◆ **Data excerpts**
== Segment start ==

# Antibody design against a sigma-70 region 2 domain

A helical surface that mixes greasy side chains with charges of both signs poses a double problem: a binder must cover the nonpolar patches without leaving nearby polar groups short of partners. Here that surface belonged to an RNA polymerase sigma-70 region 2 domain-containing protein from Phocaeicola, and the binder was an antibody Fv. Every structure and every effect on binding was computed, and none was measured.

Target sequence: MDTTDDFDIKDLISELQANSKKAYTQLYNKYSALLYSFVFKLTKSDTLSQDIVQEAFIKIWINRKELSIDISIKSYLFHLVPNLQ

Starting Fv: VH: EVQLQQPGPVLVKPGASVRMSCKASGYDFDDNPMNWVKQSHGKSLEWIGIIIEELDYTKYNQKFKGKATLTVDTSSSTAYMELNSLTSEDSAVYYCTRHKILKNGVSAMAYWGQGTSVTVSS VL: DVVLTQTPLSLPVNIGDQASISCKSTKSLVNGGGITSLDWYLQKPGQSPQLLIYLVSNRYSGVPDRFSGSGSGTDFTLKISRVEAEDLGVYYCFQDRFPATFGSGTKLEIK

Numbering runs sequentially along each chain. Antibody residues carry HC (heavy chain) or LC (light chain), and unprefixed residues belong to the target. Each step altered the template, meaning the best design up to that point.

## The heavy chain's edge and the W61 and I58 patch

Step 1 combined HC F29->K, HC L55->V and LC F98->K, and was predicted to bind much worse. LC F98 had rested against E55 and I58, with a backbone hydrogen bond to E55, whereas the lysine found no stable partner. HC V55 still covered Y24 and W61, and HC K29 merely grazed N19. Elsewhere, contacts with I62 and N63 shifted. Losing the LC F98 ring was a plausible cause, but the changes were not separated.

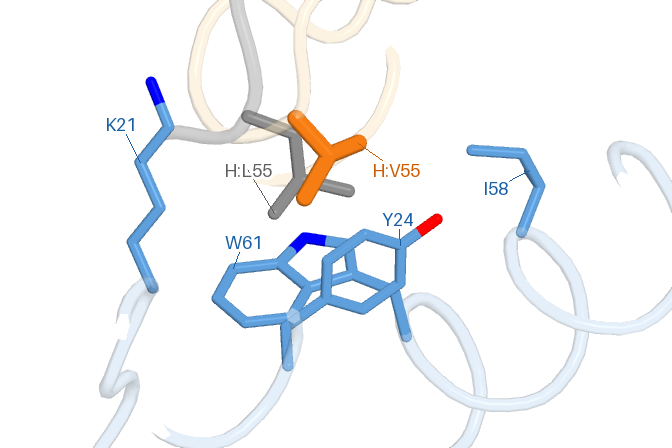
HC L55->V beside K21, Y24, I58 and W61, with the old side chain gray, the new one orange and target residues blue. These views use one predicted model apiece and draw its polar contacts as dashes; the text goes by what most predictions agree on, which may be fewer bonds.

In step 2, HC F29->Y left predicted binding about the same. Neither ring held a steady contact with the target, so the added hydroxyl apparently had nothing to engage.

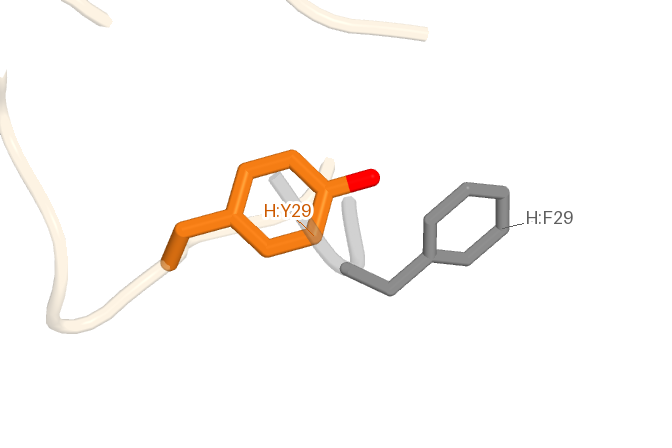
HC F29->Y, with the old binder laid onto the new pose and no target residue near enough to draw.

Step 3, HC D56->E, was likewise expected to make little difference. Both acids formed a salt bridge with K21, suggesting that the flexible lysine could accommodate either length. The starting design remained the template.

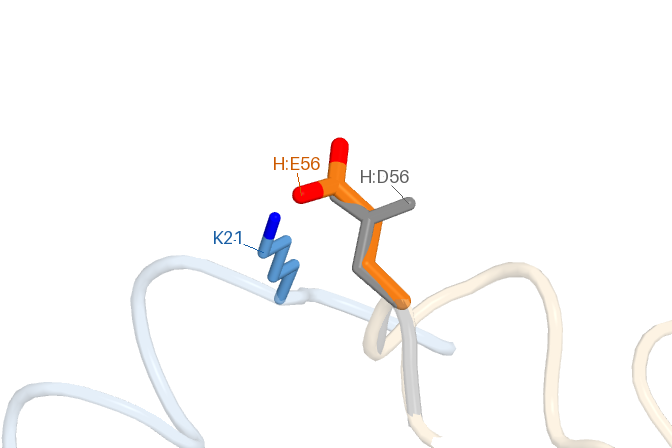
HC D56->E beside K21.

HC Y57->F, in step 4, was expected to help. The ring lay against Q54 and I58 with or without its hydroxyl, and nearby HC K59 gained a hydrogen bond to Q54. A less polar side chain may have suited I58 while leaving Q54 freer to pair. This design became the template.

== Segment end ==

◆ **Activity**
Where a line above holds the word "lysine", copy it.

◆ **Solution to the exercise**
Step 1 combined HC F29->K, HC L55->V and LC F98->K, and was predicted to bind much worse. LC F98 had rested against E55 and I58, with a backbone hydrogen bond to E55, whereas the lysine found no stable partner. HC V55 still covered Y24 and W61, and HC K29 merely grazed N19. Elsewhere, contacts with I62 and N63 shifted. Losing the LC F98 ring was a plausible cause, but the changes were not separated.
Step 3, HC D56->E, was likewise expected to make little difference. Both acids formed a salt bridge with K21, suggesting that the flexible lysine could accommodate either length. The starting design remained the template.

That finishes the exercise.